A entrevista dominical do ministro Luiz Henrique Mandetta soou como provocação no entender da cúpula militar que o sustenta no governo. Vista como “provocação desnecessária” a declaração do ministro de que o brasileiro não sabe se escuta ele ou o presidente, fala-se abertamente em Brasília que ele será forçado a se demitir, a realização do sonho de Bolsonaro e da turma da cloroquina e do isolamento vertical.
“Cúpula militar” é a expressão usada na capital para definir quem manda no governo, composta pelo alto comando do exército, o Estado Maior das Forças Armadas e outros altos graduados, nenhum civil, ainda que vistam ternos que mais refletem seu conservadorismo do que substituem as fardas. Esses senhores se movem nas sombras do poder, reúnem-se longe dos olhos da imprensa, não falam em nome do grupo e sua ação se traduz, geralmente, em mudanças imperceptíveis aos olhos do povaréu na planície.
A avaliação de que o ministro desprezou o esforço do núcleo militar para manter-se no cargo e que se interessa mais pela imagem pública para se candidatar ao governo de Mato Grosso do Sul em 2022 foi motivo de queixas a Bolsonaro nesta segunda-feira, 13, e hoje a artilharia pesada está voltada exclusivamente para Mandetta.
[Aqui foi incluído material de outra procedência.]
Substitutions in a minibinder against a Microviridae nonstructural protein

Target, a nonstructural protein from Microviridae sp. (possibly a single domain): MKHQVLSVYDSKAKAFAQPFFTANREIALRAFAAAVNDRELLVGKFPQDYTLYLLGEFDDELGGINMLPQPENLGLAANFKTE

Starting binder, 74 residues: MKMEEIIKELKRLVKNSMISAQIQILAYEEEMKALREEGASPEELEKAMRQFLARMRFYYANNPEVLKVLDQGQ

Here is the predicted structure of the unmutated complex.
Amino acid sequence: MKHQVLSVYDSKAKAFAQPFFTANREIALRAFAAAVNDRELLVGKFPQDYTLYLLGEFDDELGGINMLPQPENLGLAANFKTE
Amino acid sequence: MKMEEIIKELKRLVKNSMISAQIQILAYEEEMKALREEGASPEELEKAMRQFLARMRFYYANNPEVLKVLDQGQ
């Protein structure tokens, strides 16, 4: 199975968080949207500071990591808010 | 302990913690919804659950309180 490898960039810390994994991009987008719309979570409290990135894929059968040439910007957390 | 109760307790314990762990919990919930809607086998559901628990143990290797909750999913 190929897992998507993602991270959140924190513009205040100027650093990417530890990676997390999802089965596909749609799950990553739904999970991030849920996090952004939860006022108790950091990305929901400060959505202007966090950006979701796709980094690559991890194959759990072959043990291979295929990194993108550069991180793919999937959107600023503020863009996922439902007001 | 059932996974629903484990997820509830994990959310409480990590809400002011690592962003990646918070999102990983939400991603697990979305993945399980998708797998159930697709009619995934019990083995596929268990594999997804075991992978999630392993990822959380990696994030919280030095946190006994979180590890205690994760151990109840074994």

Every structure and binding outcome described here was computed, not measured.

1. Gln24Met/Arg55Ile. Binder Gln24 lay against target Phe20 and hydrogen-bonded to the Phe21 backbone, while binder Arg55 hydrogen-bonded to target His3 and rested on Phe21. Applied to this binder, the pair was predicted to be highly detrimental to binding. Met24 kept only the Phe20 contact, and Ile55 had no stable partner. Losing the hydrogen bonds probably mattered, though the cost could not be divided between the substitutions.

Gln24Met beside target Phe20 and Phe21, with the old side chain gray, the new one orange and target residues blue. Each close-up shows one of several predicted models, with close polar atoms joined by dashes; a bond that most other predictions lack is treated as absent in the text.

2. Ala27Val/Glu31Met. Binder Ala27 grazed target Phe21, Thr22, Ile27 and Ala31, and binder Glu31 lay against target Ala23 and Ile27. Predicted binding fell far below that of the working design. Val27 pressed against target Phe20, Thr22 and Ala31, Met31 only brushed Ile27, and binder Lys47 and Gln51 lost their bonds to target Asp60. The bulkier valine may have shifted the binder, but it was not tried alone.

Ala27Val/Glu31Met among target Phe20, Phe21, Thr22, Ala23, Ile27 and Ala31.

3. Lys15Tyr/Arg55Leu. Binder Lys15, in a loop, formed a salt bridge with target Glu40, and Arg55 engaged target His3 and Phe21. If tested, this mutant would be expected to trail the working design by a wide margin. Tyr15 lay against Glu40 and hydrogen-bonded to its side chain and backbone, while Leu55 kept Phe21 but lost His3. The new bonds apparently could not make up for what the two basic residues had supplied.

Mais uma vez está patente a ojeriza militar ao exercício da política como forma de chegar ao poder.
Resistirá? Dificilmente, mesmo com apoio dos dois presidentes Davi Alcolumbre, do Senado, e Rodrigo Maia, da Câmara, ambos do mesmo DEM do ministro. No momento é seu respaldo mais consistente, porque a comunidade científica nacional e internacional de pouco ou nada valem nas decisões do governo com fortes inclinações militares autoritárias. Afinal, o país se lembra ainda do filhote do Bolsonaro, Eduardo, afirmando que bastava um jipe com um soldado e um cabo para fechar o Congresso.
Pode não ser a pura expressão da verdade, mas não está muito distante dela, como temos visto ao longo da crise do Covid19. Na tarde desta segunda, Bolsonaro participou ao lado do ministro da Defesa, general Fernando Azevedo, de videoconferência com os responsáveis pelos dez comandos que discutem ações de combate ao coronavírus. O presidente deixou o ministério sem falar com a imprensa.
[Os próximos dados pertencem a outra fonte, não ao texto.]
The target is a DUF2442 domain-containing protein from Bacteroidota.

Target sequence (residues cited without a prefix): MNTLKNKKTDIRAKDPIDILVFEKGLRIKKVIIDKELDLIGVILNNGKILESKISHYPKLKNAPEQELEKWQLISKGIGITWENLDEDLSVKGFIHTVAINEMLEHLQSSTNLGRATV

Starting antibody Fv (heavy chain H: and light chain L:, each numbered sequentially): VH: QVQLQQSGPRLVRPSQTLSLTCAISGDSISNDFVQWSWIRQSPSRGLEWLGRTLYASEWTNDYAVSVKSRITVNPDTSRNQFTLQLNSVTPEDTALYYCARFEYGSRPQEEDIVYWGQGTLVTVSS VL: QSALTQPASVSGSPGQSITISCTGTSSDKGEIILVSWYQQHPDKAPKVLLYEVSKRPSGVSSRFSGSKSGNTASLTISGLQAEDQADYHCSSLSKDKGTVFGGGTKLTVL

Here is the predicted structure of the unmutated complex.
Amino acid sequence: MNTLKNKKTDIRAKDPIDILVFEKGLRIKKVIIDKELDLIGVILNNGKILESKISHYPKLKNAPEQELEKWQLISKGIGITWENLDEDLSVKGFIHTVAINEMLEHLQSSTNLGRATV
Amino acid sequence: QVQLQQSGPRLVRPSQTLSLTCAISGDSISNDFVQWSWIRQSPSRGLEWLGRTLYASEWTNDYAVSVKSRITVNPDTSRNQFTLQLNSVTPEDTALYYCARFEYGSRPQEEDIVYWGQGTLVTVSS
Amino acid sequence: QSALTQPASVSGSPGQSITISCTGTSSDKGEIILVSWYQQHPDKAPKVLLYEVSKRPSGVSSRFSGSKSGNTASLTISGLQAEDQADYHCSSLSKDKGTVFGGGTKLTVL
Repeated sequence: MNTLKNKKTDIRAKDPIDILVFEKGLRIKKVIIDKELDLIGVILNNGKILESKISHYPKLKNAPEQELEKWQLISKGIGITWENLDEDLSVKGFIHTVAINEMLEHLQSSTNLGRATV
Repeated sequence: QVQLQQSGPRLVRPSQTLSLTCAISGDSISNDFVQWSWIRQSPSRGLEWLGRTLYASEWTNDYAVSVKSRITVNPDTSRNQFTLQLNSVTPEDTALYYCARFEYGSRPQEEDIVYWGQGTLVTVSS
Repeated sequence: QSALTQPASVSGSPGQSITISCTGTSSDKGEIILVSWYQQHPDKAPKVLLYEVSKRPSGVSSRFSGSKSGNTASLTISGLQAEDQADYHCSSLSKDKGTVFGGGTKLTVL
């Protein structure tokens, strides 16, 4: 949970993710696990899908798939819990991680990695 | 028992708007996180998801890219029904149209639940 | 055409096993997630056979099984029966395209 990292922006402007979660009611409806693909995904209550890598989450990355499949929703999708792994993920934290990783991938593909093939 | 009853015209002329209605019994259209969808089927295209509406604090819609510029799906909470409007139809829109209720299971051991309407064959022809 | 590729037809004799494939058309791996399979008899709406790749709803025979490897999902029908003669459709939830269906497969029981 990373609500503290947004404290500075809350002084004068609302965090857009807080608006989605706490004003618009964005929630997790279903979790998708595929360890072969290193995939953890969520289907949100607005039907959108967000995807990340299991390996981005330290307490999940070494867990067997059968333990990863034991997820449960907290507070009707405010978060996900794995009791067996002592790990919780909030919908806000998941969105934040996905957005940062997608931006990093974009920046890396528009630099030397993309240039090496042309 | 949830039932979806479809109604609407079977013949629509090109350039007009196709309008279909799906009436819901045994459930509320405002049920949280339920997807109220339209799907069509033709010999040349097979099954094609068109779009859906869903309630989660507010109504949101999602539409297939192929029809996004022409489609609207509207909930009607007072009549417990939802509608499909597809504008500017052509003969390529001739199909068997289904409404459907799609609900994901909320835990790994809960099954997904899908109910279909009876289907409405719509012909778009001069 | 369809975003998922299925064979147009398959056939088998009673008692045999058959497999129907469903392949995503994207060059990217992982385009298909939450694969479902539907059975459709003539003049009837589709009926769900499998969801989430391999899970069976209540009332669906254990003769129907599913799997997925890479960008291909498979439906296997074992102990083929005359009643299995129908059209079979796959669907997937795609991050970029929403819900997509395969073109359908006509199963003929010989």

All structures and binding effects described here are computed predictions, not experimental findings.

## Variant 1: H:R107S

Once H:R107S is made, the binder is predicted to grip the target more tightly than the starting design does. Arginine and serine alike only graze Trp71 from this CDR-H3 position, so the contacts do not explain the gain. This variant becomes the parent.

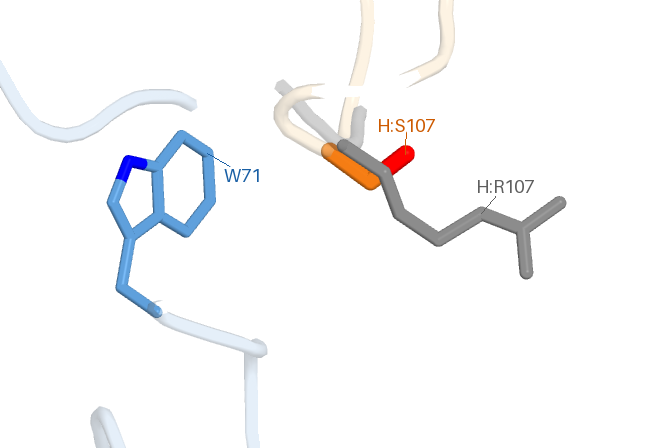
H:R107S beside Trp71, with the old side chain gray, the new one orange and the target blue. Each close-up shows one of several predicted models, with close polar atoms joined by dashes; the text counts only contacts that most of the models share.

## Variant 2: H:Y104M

Posturas como esta remetem o país ao tempo da ditadura militar, em que até o vocabulário usado na mídia refletia o jargão da caserna. Ninguém é ingênuo a ponto de desconhecer a origem e a vocação militarista de Bolsonaro. Percebe-se, desde antes da posse, que se sente à vontade entre os seus pares muito mais, aliás, do que se sentia nos 28 anos de deputado federal em Brasília.
Mas o que pesa mais na queda de braço desigual entre Mandetta e o presidente é o enfrentamento à pandemia, uma jogada arriscada para os dois lados, ainda que o ministro se apoie no comportamento dos governos e organismos internacionais. Bolsonaro cisma em desobedecer, dar o mau exemplo e incitar a população a fazer o mesmo. Aposta todas as fichas na cloroquina questionada em todo o mundo por sua eficácia e pelos danosos efeitos colaterais, entre eles a cegueira.
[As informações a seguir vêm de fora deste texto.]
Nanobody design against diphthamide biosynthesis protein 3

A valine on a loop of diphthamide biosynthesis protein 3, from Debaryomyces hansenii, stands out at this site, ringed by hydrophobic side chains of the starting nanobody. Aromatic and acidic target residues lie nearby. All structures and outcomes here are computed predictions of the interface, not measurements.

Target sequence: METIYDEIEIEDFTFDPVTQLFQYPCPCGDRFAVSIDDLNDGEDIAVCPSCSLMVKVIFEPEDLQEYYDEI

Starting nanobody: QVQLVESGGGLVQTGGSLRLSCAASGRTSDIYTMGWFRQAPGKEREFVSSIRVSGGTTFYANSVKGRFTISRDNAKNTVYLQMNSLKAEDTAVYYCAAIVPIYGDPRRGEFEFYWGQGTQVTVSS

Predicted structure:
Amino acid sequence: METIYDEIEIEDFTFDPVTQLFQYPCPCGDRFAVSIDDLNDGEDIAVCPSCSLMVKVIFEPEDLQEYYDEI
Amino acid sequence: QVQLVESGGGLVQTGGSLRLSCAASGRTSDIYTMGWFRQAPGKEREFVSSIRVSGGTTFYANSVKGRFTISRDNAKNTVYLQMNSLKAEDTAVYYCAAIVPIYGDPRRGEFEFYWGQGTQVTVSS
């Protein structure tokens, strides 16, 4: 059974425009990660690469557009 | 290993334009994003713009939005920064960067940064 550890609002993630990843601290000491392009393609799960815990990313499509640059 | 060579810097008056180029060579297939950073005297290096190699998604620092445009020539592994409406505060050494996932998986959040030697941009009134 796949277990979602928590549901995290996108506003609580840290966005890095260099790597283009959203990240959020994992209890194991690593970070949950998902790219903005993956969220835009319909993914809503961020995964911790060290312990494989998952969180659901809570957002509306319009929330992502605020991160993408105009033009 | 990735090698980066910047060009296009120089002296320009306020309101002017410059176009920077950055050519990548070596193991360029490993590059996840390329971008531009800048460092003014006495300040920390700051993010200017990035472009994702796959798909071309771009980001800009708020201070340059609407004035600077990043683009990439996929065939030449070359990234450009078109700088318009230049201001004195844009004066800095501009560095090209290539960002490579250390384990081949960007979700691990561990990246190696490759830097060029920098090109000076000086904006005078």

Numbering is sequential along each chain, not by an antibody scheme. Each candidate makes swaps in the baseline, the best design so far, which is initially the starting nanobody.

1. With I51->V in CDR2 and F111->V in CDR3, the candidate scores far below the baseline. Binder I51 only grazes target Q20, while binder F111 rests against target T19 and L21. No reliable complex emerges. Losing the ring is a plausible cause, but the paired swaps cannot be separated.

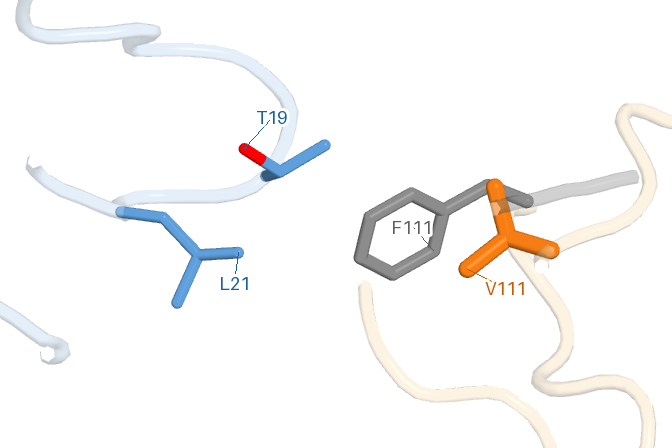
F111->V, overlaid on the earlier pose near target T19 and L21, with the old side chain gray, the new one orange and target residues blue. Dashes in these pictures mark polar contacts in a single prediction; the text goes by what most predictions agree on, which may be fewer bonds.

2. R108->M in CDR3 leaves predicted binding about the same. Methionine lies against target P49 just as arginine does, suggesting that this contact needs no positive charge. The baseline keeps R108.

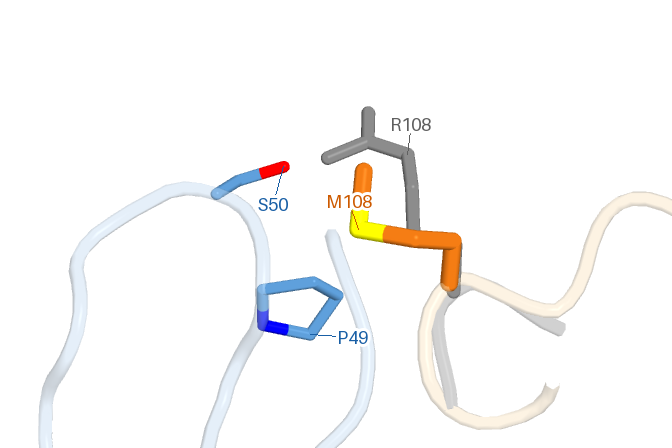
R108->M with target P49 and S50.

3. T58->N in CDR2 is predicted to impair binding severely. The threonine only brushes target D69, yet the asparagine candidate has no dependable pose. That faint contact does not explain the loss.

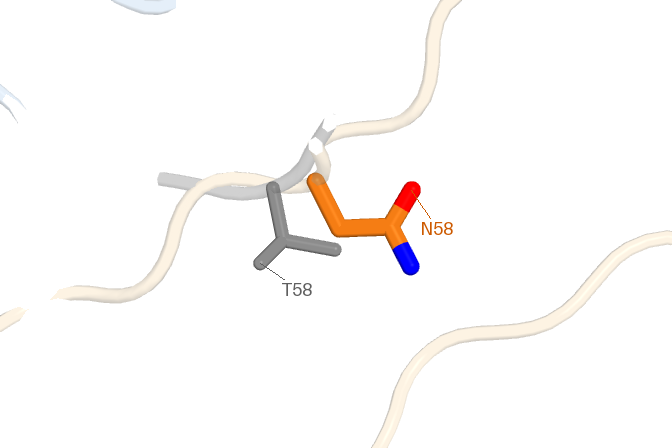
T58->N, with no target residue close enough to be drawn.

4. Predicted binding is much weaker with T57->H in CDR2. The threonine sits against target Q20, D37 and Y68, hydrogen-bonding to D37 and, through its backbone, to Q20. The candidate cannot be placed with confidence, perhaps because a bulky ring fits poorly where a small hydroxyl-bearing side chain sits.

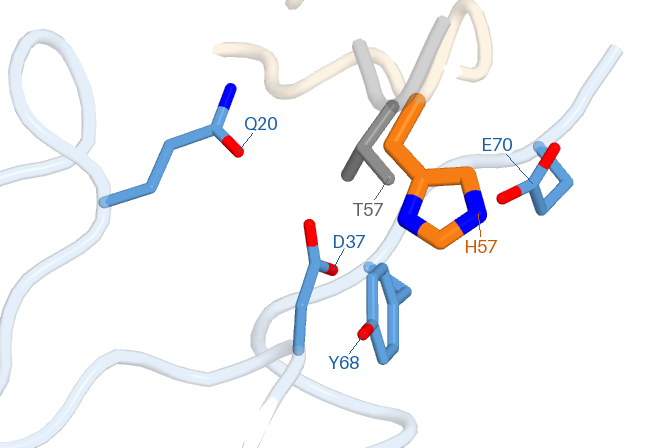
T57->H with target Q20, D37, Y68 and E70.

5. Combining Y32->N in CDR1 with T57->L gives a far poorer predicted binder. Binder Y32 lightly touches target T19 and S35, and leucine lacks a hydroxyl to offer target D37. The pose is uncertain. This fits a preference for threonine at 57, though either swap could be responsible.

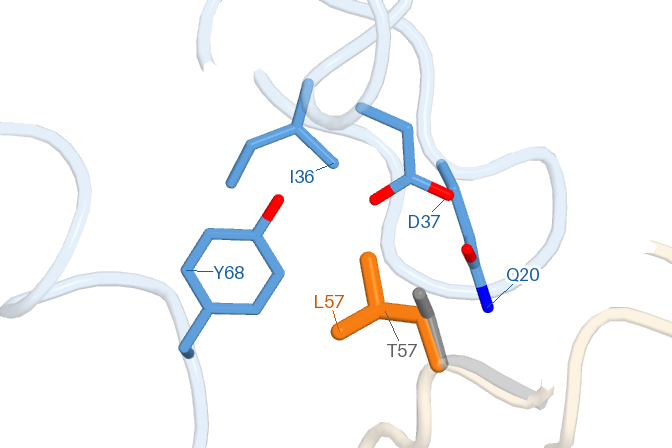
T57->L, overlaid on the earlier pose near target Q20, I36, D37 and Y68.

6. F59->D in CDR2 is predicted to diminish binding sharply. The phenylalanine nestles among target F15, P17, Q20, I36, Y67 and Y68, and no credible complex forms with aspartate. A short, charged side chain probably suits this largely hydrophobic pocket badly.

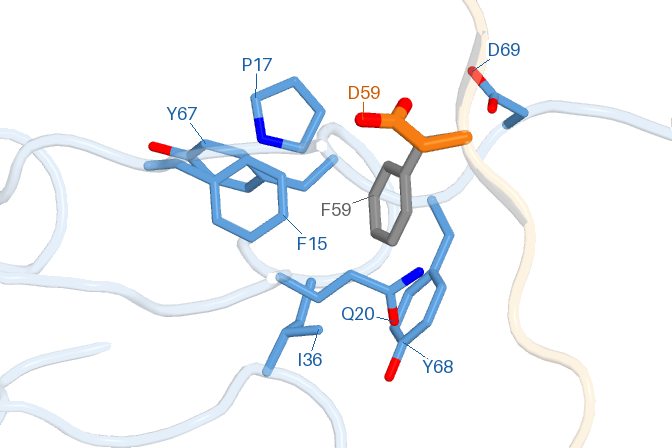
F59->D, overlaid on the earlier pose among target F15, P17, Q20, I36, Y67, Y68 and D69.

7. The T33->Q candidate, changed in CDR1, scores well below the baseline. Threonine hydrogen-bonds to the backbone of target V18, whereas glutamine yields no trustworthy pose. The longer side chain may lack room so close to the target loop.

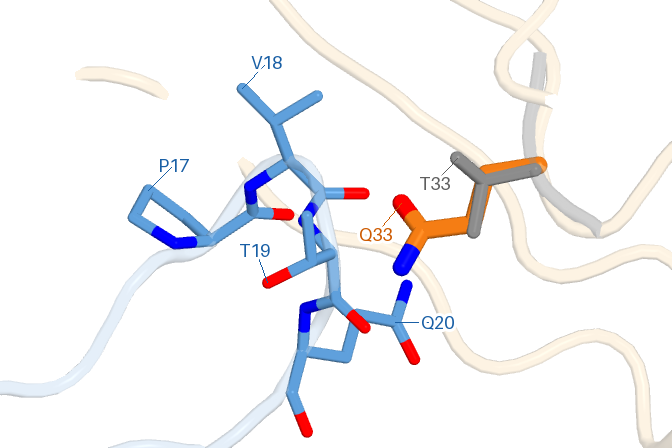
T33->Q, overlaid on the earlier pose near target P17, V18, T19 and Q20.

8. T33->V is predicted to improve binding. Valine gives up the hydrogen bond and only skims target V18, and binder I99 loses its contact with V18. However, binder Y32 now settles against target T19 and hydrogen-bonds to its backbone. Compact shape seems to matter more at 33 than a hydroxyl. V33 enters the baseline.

O exército acaba de produzir 2,2 milhões de comprimidos do medicamento ao custo de 20 centavos por unidade, e promete aumentar em um milhão a produção semanal, seguindo determinação presidencial. Se dará certo, ninguém sabe, como é comum no governo, mas uma coisa é certa: se o remédio for mesmo uma droga e não matar o coronavírus, podemos nos tornar o país onde a distopia de Saramago “Ensaio sobre a cegueira” se torne, afinal, realidade.